→ Extracted records

++++++++

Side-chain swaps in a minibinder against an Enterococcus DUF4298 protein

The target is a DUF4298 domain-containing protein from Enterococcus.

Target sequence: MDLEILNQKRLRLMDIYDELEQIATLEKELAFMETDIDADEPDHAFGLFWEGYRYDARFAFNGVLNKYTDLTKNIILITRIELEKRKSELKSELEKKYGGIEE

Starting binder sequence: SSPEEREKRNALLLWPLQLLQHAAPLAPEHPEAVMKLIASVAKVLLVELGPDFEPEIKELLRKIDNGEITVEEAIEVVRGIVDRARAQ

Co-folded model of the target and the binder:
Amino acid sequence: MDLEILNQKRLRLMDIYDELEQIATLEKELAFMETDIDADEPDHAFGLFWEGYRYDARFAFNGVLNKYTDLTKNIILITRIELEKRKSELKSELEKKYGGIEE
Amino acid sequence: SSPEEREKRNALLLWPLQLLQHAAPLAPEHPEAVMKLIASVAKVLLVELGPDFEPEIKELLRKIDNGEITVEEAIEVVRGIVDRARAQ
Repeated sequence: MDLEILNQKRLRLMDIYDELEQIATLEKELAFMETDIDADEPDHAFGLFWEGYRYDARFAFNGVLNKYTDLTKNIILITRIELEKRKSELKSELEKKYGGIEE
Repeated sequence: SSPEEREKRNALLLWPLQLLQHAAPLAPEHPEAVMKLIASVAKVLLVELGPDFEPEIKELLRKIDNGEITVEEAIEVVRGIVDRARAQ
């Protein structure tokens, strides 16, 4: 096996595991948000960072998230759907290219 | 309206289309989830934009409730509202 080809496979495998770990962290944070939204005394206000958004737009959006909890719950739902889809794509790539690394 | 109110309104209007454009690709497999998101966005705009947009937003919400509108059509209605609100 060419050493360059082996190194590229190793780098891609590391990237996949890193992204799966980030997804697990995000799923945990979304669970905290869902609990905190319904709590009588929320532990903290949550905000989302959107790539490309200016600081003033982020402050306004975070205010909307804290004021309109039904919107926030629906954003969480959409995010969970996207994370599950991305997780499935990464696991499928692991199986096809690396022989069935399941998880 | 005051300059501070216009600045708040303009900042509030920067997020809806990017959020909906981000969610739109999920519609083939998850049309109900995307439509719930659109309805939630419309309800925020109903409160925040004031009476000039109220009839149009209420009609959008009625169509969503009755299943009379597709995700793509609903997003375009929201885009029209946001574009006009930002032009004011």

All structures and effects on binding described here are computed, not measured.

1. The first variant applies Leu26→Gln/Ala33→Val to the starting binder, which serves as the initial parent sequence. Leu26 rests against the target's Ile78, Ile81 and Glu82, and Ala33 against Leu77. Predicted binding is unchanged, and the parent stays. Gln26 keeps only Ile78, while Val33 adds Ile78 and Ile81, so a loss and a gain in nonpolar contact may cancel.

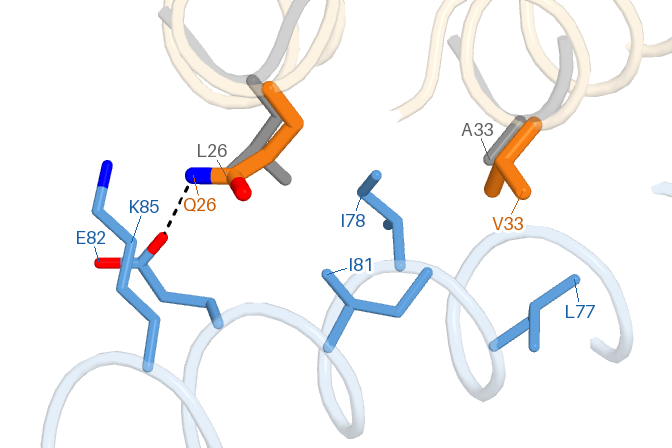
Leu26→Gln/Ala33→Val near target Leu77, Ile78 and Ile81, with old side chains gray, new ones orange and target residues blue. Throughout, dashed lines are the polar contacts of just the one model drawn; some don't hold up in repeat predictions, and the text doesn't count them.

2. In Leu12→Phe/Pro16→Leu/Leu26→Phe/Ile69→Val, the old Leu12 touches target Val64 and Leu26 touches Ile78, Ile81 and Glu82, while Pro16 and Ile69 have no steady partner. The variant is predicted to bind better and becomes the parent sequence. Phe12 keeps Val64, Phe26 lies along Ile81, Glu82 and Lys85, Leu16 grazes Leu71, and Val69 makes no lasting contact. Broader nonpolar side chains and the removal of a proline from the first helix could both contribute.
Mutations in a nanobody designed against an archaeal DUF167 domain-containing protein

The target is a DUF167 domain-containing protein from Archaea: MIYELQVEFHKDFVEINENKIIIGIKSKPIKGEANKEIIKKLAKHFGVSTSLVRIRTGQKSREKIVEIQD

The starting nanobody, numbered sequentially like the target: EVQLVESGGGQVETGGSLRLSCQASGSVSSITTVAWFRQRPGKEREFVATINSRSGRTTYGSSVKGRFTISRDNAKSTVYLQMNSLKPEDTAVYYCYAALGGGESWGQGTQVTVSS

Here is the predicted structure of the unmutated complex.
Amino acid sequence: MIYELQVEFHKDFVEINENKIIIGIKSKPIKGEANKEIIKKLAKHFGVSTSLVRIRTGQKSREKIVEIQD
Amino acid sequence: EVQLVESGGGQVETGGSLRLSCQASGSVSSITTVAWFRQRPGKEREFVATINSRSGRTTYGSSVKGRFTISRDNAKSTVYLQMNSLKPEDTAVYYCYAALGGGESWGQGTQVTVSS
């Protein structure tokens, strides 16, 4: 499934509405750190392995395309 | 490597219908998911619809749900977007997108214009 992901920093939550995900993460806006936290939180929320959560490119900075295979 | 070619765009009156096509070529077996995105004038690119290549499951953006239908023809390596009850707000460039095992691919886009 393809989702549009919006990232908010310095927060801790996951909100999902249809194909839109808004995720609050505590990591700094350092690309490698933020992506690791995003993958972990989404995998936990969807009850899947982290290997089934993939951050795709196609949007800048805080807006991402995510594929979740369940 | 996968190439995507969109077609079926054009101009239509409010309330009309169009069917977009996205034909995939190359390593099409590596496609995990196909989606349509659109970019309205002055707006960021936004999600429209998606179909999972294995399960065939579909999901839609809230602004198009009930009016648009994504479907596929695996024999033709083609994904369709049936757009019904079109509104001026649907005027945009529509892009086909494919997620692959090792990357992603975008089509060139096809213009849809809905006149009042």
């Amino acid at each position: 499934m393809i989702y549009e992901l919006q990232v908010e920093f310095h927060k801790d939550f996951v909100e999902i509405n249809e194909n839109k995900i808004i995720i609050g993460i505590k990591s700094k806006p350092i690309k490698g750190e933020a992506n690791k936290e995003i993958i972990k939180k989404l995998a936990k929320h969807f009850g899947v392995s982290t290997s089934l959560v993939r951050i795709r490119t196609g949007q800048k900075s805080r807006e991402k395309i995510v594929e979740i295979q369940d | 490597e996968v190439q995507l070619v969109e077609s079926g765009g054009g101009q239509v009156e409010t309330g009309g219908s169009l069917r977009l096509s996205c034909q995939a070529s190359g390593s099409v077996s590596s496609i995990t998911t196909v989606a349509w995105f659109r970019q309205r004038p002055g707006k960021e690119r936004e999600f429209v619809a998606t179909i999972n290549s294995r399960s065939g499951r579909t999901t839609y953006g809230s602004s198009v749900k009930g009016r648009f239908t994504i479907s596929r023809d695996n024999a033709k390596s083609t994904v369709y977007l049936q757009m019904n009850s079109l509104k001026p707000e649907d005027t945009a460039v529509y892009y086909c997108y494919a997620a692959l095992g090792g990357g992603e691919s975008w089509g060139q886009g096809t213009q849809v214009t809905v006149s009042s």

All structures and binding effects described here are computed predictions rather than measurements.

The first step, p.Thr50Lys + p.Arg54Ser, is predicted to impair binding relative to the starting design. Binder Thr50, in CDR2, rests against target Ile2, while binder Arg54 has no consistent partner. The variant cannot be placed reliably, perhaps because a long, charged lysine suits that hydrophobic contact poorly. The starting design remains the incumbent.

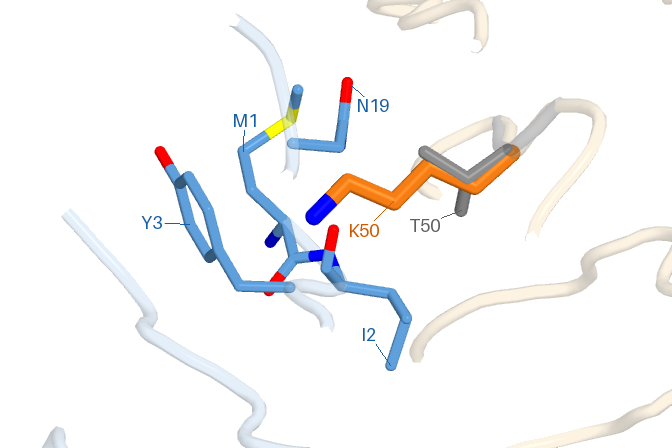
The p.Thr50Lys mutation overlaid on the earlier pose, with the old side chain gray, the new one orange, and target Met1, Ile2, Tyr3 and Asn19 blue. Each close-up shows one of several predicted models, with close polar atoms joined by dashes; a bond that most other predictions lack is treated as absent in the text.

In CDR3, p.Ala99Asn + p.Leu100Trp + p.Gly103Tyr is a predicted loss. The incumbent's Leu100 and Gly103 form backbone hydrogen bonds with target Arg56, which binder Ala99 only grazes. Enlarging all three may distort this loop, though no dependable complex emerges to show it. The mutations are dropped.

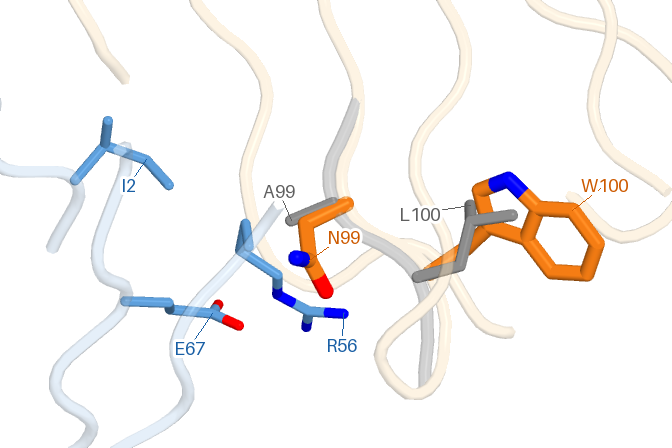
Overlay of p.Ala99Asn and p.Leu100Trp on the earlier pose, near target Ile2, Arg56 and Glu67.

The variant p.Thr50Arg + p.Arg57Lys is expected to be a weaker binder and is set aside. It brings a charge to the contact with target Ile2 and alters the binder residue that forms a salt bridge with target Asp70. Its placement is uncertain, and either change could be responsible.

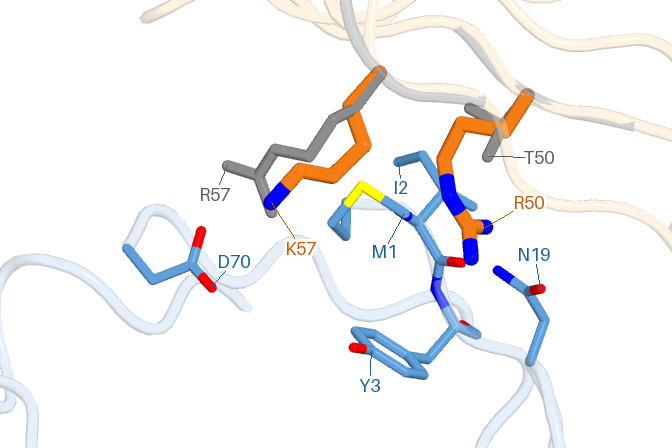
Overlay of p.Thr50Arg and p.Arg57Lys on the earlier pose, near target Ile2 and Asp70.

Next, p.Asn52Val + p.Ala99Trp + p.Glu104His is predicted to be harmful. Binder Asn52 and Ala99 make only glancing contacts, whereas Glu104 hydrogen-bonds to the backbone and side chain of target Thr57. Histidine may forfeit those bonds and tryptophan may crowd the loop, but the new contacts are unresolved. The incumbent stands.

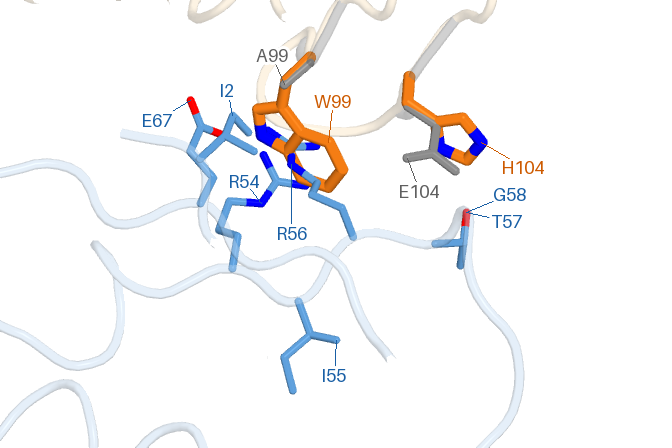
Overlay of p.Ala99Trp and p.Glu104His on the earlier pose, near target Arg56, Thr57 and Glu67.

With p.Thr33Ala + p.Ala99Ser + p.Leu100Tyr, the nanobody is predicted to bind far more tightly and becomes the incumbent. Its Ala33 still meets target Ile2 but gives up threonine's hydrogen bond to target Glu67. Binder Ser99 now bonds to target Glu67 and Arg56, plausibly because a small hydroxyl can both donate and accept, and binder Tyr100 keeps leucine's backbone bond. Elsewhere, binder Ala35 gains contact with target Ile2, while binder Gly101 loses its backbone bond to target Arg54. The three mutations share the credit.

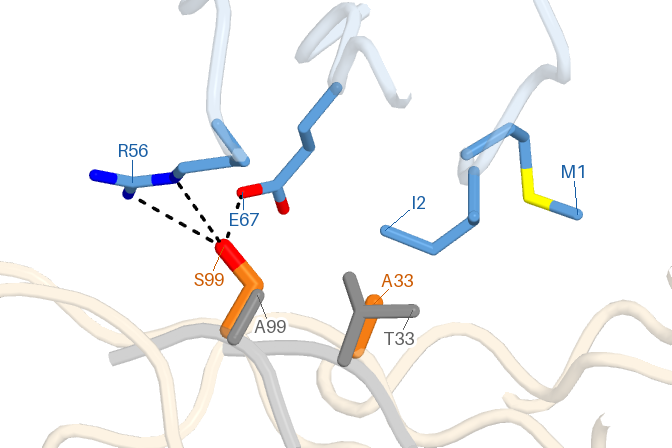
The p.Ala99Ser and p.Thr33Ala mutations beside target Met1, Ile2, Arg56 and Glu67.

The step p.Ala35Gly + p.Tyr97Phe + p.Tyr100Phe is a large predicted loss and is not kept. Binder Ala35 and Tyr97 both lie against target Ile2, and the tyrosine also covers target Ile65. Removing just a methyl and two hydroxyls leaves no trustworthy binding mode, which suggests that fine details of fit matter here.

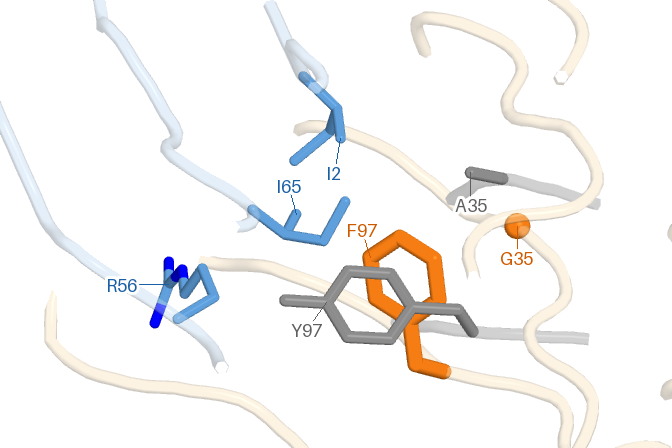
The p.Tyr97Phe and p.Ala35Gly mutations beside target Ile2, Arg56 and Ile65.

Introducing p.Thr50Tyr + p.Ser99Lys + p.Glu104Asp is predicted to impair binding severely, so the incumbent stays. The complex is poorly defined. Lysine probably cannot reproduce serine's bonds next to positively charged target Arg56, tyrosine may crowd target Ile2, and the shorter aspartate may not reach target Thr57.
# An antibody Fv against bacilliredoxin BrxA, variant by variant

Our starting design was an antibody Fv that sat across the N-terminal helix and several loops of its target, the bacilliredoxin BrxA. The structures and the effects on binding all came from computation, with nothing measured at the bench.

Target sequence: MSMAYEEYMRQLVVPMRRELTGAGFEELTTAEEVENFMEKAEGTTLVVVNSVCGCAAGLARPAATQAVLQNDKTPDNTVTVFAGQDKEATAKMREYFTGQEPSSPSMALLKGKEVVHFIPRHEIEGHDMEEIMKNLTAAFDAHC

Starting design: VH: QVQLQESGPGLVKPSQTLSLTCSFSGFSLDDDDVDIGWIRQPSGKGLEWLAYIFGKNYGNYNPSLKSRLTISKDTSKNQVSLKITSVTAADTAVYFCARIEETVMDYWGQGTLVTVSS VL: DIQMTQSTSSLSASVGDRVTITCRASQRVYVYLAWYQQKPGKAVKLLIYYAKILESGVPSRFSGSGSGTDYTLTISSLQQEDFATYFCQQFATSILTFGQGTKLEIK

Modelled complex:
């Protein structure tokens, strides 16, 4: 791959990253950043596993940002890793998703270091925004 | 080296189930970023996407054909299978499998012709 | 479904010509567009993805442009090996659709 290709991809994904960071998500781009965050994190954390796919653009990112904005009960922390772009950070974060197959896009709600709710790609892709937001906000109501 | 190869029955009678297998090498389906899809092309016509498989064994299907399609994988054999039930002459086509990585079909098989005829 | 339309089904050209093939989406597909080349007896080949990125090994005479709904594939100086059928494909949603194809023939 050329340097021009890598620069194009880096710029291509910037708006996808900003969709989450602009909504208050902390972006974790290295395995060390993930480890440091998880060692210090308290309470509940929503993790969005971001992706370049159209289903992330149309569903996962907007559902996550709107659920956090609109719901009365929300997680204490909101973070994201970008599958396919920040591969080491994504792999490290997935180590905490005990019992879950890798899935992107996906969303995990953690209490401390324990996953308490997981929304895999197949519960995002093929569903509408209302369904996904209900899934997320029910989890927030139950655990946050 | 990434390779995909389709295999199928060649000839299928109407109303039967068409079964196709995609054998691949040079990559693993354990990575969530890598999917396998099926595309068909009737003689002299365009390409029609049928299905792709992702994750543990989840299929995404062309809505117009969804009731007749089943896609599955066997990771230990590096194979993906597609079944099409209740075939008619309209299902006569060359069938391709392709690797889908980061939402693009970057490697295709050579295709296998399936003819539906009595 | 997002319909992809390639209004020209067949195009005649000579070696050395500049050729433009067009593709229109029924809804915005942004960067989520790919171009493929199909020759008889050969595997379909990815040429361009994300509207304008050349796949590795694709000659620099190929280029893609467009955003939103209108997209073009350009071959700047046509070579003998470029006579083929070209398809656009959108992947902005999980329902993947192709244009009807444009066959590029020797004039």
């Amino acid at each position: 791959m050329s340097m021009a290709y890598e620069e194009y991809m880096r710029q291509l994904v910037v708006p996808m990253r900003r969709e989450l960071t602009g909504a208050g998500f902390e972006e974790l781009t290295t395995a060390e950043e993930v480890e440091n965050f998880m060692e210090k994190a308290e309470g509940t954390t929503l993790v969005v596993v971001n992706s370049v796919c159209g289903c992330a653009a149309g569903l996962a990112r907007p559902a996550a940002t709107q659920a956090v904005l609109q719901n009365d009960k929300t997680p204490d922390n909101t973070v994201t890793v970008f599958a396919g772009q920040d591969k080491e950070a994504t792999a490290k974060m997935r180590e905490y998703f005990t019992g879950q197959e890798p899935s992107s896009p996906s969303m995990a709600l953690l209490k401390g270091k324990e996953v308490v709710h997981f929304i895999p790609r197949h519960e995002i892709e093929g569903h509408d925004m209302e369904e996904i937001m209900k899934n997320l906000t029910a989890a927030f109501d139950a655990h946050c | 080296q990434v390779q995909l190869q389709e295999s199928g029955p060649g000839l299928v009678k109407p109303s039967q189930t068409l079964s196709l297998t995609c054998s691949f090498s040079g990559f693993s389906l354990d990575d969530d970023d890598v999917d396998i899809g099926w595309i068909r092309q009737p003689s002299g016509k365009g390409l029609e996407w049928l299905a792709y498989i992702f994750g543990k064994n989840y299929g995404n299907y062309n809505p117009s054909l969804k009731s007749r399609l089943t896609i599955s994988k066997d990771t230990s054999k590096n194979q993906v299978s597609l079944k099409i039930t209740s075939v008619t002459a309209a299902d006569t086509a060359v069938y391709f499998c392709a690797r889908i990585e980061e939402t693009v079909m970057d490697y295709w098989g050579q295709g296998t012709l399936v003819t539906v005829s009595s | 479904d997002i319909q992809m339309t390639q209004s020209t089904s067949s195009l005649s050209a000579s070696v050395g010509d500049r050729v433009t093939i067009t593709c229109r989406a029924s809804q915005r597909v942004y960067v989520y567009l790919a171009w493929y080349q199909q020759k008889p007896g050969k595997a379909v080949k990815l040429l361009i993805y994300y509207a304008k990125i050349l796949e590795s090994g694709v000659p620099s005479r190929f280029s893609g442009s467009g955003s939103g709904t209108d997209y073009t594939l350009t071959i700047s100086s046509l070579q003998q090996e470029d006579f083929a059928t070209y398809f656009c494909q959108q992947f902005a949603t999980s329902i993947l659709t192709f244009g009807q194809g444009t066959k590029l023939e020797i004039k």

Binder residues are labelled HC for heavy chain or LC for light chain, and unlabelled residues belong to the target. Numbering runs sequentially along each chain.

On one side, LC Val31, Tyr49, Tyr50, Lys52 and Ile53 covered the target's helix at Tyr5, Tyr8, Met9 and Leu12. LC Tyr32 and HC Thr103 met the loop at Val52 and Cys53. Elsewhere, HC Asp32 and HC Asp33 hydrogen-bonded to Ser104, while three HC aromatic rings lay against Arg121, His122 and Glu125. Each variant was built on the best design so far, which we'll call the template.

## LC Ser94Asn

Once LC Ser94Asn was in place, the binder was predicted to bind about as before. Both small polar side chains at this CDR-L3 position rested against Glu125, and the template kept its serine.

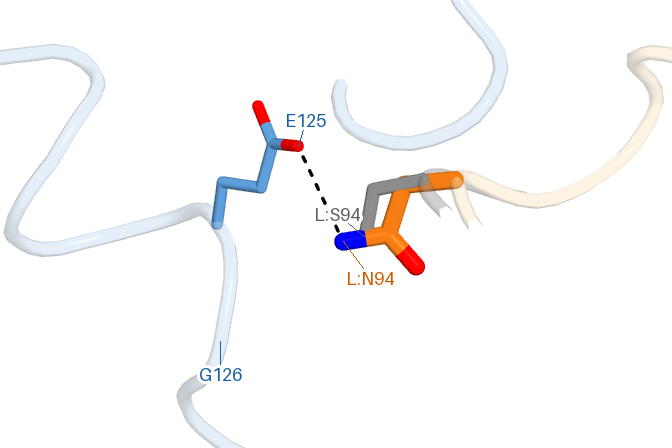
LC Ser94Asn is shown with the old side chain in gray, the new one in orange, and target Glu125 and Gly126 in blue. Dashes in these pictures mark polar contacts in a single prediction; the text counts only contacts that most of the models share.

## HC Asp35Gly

++++++++

→ Work item
Restate, exactly as they appear, the line with "Once LC Ser94Asn" and all the lines after it up to the end of the data above; images do not belong in the copy.

→ Exercise solution
Once LC Ser94Asn was in place, the binder was predicted to bind about as before. Both small polar side chains at this CDR-L3 position rested against Glu125, and the template kept its serine.

LC Ser94Asn is shown with the old side chain in gray, the new one in orange, and target Glu125 and Gly126 in blue. Dashes in these pictures mark polar contacts in a single prediction; the text counts only contacts that most of the models share.

## HC Asp35Gly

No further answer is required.